» WHAT THE EXERCISE ASKS
Filter this listing down to the lines that contain the word "which", and copy them.

» RECORDS SUPPLIED
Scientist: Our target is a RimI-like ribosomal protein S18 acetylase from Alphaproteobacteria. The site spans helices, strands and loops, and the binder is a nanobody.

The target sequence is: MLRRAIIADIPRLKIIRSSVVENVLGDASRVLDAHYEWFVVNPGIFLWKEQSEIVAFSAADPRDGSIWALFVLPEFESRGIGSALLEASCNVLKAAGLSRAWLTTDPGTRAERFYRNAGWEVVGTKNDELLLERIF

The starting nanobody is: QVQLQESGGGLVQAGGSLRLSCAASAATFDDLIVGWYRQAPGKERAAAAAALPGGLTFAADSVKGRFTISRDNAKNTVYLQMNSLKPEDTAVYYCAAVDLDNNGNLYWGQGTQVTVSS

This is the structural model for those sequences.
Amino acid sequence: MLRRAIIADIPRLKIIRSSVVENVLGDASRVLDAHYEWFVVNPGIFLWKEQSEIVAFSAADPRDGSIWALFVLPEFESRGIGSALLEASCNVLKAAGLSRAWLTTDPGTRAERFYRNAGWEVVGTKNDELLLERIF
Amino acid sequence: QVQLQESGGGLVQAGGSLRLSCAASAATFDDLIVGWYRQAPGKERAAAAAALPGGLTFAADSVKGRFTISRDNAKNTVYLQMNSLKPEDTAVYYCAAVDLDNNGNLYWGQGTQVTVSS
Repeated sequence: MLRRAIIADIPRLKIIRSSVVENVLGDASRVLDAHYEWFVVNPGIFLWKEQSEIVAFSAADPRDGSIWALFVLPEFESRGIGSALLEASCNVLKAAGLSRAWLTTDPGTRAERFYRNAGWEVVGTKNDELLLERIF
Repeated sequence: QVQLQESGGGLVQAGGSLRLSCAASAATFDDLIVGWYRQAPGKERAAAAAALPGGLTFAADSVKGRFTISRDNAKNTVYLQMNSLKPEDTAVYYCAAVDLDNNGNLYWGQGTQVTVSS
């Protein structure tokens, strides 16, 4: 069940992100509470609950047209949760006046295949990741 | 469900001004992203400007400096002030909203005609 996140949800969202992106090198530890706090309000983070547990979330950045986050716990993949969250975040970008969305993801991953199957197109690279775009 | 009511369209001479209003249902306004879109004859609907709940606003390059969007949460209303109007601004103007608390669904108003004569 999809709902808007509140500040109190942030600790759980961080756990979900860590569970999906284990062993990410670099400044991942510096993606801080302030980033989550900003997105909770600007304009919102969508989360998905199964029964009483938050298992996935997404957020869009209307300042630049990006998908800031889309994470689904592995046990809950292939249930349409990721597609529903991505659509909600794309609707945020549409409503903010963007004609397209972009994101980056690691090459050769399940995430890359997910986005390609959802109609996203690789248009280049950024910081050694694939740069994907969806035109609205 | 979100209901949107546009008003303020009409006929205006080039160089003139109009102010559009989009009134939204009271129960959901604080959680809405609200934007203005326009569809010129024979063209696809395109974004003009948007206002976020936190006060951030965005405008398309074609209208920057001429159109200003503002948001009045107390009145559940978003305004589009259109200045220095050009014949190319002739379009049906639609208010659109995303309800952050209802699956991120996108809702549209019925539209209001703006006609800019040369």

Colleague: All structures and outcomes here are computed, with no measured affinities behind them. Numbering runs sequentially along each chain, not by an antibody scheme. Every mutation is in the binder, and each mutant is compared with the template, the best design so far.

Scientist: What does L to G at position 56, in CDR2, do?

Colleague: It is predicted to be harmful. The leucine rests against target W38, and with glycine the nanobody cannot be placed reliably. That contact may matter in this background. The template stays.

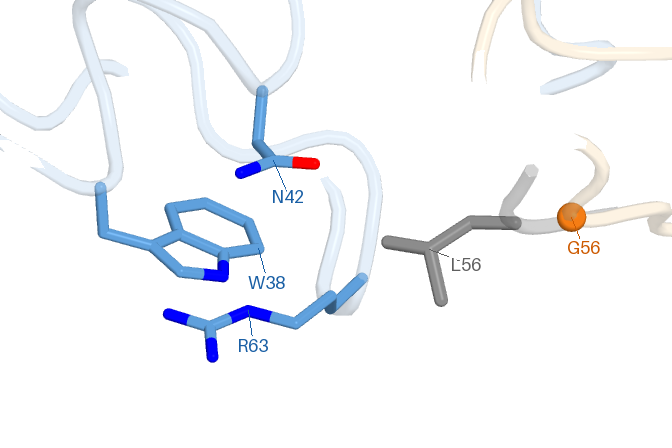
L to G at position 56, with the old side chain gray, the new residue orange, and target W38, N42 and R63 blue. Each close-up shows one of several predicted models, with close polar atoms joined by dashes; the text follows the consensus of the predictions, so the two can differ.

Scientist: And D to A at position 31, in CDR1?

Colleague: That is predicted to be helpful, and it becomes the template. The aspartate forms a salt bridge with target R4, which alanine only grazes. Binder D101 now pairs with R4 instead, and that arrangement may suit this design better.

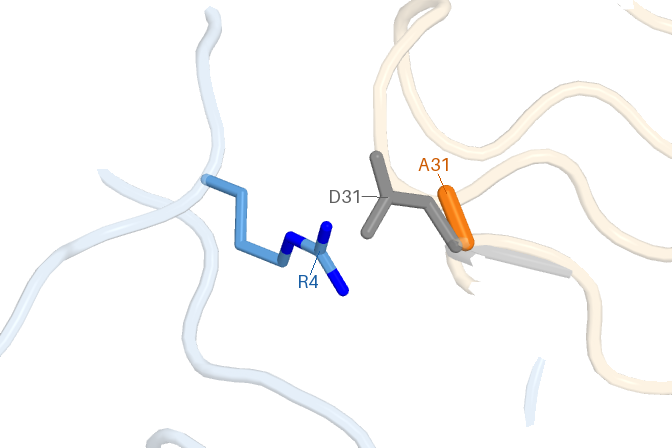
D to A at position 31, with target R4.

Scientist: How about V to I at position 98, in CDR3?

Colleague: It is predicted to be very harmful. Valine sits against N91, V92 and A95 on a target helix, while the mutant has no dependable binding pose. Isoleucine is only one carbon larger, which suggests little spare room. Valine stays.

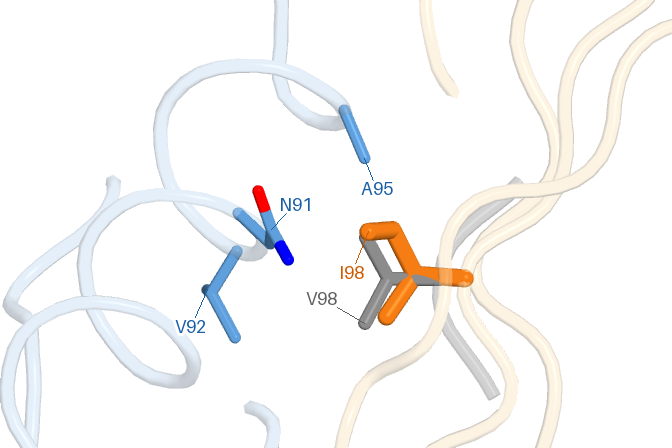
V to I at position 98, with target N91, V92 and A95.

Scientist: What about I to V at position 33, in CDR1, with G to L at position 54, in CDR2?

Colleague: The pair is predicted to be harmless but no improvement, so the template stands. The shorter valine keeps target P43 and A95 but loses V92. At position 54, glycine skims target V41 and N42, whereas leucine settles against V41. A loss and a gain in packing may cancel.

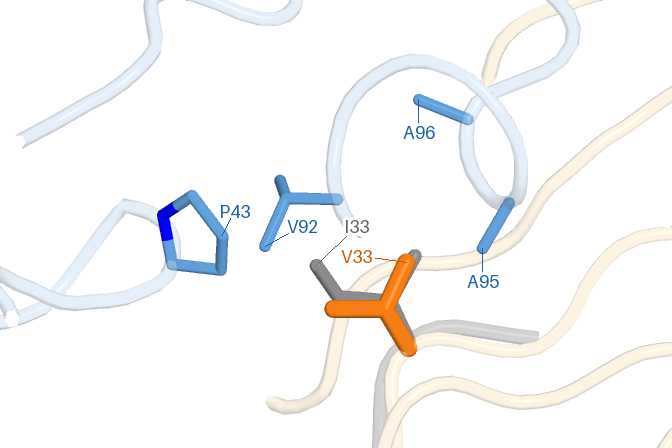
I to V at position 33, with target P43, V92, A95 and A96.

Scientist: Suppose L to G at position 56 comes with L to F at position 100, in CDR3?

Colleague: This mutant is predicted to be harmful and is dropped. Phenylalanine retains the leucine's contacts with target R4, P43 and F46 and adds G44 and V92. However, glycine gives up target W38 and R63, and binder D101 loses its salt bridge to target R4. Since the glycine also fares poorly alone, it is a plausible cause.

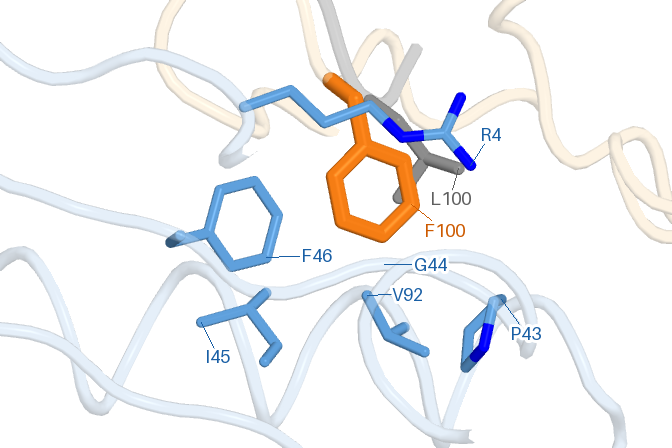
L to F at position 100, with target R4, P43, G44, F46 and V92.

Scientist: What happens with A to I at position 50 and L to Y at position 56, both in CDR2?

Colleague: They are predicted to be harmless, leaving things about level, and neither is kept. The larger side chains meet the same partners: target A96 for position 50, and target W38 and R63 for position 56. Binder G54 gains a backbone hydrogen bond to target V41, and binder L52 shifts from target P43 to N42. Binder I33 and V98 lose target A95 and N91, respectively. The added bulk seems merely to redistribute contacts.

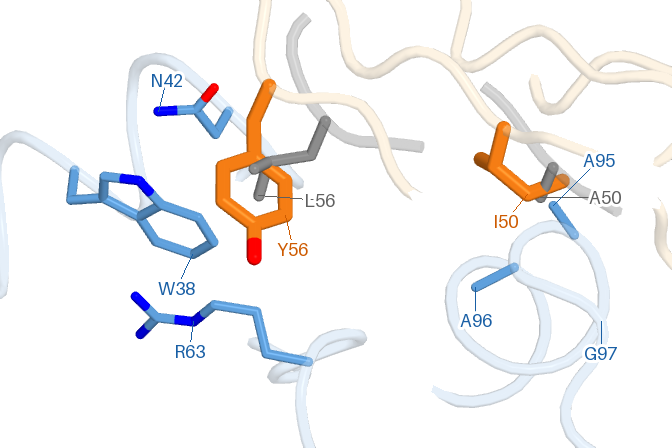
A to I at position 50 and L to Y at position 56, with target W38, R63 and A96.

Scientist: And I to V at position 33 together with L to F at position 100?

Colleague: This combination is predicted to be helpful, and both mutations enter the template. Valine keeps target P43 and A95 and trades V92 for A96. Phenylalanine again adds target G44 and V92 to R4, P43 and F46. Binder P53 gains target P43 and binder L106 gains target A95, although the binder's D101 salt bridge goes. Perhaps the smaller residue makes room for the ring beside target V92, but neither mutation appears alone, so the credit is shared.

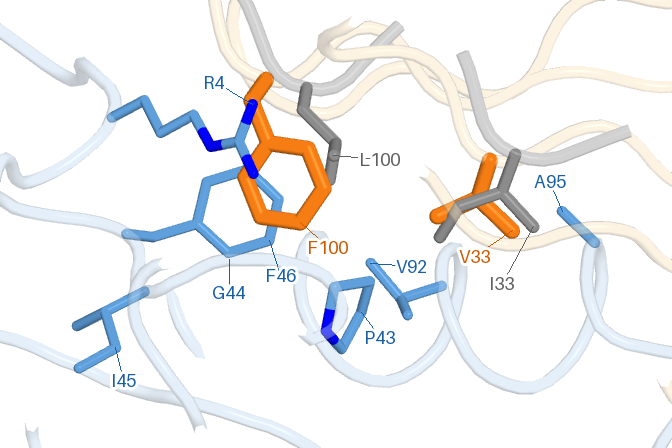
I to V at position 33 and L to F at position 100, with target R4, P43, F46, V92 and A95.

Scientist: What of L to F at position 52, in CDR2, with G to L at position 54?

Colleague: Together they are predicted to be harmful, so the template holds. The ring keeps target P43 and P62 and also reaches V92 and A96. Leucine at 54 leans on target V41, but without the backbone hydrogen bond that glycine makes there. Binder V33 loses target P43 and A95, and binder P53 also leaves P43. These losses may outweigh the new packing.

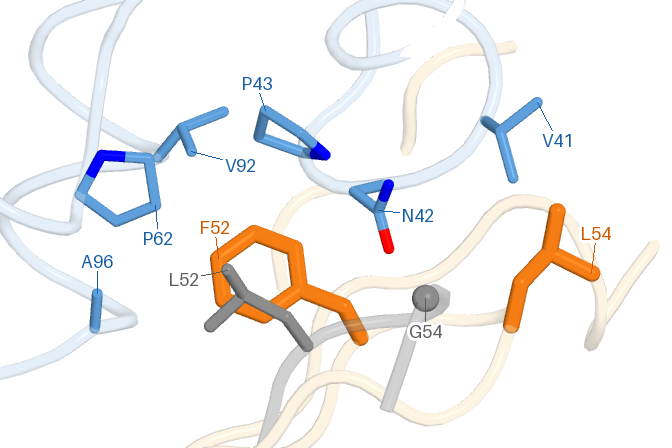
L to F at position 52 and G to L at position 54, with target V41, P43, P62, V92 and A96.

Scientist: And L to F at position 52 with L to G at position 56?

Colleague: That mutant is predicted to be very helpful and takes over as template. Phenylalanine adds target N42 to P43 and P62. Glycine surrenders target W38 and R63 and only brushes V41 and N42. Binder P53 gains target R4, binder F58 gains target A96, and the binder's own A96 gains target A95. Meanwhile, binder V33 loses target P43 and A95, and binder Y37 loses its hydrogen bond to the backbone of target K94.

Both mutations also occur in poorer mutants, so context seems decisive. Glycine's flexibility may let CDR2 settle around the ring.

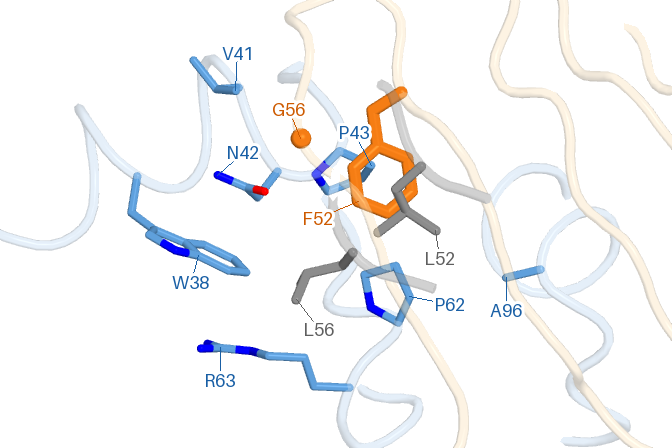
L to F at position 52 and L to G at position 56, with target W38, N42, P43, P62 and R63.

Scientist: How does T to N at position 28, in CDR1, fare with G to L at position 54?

» RESULT OF THE TASK
Colleague: That is predicted to be helpful, and it becomes the template. The aspartate forms a salt bridge with target R4, which alanine only grazes. Binder D101 now pairs with R4 instead, and that arrangement may suit this design better.
Colleague: It is predicted to be very harmful. Valine sits against N91, V92 and A95 on a target helix, while the mutant has no dependable binding pose. Isoleucine is only one carbon larger, which suggests little spare room. Valine stays.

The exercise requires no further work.